Would you transcribe the entries below, beginning at the line with "Every structure here" and ending after the line with "F60L, with target", exactly, with no picture and nothing more?

*** SOURCE INFORMATION ***

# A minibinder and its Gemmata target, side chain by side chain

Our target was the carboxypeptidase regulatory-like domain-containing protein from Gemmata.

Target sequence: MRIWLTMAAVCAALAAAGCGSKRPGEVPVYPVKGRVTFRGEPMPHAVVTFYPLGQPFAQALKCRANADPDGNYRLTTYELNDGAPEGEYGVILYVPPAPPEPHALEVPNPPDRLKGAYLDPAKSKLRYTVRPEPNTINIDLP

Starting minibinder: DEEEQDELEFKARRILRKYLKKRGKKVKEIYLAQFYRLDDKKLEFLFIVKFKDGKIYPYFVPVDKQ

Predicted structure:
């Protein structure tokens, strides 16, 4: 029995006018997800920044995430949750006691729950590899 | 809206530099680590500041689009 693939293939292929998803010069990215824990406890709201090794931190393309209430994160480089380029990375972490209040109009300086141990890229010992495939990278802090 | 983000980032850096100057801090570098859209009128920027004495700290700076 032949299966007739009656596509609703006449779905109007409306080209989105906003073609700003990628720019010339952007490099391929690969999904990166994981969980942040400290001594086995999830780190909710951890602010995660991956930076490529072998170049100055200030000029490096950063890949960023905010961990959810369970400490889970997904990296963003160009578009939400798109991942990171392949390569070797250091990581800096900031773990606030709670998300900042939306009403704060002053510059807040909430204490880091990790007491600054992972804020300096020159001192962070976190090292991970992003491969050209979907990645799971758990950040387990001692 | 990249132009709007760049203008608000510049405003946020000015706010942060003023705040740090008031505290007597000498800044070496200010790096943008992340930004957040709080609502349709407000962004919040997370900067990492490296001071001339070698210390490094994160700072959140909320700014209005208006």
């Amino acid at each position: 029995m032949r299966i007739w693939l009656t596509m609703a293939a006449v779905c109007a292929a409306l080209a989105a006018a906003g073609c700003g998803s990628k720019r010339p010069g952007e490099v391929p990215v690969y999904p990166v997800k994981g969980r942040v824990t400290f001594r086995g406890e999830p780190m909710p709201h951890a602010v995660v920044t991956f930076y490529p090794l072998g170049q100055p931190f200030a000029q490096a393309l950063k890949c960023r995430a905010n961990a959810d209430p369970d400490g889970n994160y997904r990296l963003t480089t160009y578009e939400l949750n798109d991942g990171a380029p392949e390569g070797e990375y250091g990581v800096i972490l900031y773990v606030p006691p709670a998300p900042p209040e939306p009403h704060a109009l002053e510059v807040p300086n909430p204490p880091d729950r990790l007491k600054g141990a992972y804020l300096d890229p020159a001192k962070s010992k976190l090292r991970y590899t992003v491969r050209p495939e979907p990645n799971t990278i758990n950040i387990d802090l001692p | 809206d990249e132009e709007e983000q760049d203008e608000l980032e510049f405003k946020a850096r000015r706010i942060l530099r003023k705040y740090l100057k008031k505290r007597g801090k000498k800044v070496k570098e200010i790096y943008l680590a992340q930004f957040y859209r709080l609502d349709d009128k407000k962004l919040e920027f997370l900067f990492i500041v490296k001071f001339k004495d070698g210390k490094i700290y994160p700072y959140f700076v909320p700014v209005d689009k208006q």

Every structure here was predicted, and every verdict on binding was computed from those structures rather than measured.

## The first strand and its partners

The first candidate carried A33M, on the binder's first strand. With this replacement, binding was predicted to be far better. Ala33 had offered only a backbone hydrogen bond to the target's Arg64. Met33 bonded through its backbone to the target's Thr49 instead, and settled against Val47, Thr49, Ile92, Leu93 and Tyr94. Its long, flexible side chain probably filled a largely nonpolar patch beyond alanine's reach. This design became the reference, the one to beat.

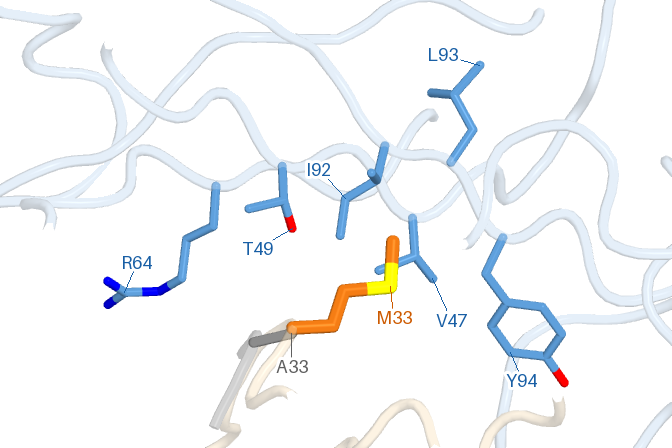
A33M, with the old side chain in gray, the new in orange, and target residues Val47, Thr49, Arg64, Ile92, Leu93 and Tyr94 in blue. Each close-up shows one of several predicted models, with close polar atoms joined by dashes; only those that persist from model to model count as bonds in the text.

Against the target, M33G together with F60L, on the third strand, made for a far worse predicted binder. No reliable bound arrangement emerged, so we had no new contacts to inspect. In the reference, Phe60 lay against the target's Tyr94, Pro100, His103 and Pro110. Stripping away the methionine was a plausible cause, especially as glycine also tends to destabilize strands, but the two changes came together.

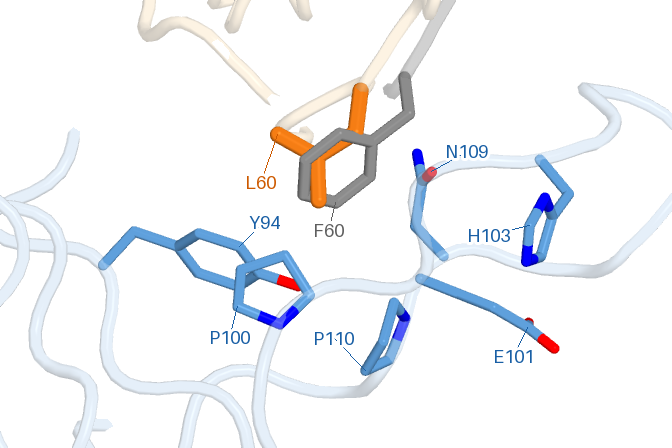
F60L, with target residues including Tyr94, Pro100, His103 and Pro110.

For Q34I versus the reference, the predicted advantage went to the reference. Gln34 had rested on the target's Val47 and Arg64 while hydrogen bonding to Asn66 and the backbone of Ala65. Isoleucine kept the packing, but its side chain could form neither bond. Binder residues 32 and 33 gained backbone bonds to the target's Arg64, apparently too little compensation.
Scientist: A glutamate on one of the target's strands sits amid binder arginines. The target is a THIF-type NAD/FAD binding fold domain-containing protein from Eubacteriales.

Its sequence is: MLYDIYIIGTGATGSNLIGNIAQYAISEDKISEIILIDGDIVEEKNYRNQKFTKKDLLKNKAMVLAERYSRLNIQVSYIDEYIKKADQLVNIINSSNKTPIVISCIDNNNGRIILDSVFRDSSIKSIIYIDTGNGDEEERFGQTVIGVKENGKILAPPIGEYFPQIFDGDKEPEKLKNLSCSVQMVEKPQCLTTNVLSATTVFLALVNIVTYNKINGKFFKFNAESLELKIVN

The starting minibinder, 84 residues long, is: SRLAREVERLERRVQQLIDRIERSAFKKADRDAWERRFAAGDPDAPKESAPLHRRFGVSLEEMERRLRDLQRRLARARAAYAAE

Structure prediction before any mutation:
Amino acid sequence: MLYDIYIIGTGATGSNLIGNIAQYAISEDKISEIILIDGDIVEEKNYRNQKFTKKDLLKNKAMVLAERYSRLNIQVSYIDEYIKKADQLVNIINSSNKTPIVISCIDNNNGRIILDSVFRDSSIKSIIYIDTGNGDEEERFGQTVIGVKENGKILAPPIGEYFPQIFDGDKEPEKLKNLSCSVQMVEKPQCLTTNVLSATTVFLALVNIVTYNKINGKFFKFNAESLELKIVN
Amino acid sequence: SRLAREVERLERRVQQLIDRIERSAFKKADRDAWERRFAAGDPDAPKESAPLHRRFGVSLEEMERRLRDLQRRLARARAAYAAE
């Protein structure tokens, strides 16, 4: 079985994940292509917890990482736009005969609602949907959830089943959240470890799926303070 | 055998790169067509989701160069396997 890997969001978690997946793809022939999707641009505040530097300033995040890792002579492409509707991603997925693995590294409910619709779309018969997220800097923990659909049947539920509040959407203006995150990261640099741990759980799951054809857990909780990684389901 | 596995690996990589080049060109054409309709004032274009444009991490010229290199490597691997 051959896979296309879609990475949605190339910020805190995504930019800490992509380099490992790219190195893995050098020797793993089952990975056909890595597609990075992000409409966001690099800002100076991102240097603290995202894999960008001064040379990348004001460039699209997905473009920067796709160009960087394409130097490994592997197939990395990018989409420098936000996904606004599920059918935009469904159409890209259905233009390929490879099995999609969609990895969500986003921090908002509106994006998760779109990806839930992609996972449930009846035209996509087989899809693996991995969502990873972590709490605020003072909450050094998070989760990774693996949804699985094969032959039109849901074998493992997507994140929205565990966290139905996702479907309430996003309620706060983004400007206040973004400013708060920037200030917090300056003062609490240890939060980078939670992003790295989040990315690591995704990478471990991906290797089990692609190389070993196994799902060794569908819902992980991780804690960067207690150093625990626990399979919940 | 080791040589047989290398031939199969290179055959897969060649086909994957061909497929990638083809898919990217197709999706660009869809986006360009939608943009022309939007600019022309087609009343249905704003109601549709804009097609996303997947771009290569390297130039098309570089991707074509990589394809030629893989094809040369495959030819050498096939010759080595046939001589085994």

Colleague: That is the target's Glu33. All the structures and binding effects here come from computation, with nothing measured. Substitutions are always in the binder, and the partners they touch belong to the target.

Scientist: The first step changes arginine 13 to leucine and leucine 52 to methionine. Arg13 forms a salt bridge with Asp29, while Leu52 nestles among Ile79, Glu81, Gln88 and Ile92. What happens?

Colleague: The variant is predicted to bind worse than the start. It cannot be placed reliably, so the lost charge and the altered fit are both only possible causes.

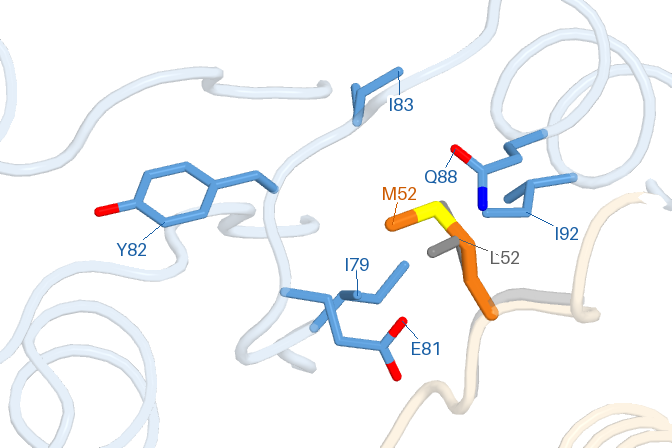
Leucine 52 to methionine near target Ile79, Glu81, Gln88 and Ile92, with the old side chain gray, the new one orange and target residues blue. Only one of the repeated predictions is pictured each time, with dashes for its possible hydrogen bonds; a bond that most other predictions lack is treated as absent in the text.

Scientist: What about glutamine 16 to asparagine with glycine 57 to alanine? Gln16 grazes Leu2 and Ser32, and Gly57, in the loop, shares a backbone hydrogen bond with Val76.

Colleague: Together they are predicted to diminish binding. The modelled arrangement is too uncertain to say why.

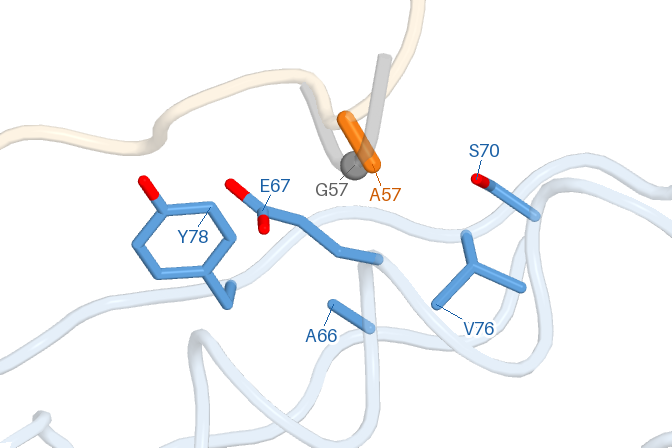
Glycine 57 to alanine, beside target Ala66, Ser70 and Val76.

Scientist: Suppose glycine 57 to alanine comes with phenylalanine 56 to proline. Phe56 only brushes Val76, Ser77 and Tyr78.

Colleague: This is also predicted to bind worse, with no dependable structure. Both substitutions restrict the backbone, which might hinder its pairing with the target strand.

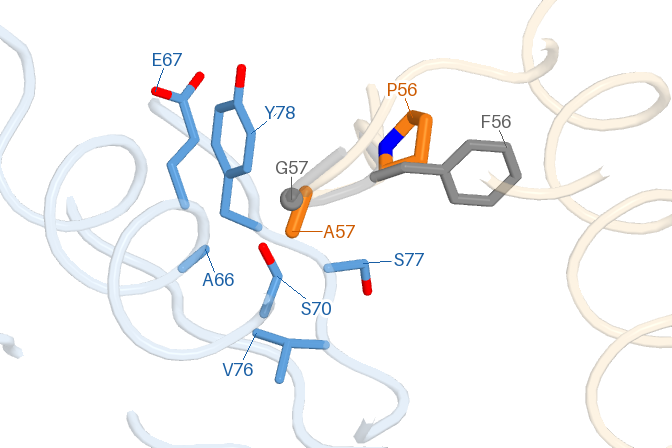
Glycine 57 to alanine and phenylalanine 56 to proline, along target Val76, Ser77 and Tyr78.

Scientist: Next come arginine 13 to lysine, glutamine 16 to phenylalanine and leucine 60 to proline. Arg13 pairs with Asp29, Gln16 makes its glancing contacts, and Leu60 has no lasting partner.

*** End of SOURCE INFORMATION ***

-- EXERCISE OUTPUT --
Every structure here was predicted, and every verdict on binding was computed from those structures rather than measured.

## The first strand and its partners

The first candidate carried A33M, on the binder's first strand. With this replacement, binding was predicted to be far better. Ala33 had offered only a backbone hydrogen bond to the target's Arg64. Met33 bonded through its backbone to the target's Thr49 instead, and settled against Val47, Thr49, Ile92, Leu93 and Tyr94. Its long, flexible side chain probably filled a largely nonpolar patch beyond alanine's reach. This design became the reference, the one to beat.

A33M, with the old side chain in gray, the new in orange, and target residues Val47, Thr49, Arg64, Ile92, Leu93 and Tyr94 in blue. Each close-up shows one of several predicted models, with close polar atoms joined by dashes; only those that persist from model to model count as bonds in the text.

Against the target, M33G together with F60L, on the third strand, made for a far worse predicted binder. No reliable bound arrangement emerged, so we had no new contacts to inspect. In the reference, Phe60 lay against the target's Tyr94, Pro100, His103 and Pro110. Stripping away the methionine was a plausible cause, especially as glycine also tends to destabilize strands, but the two changes came together.

F60L, with target residues including Tyr94, Pro100, His103 and Pro110.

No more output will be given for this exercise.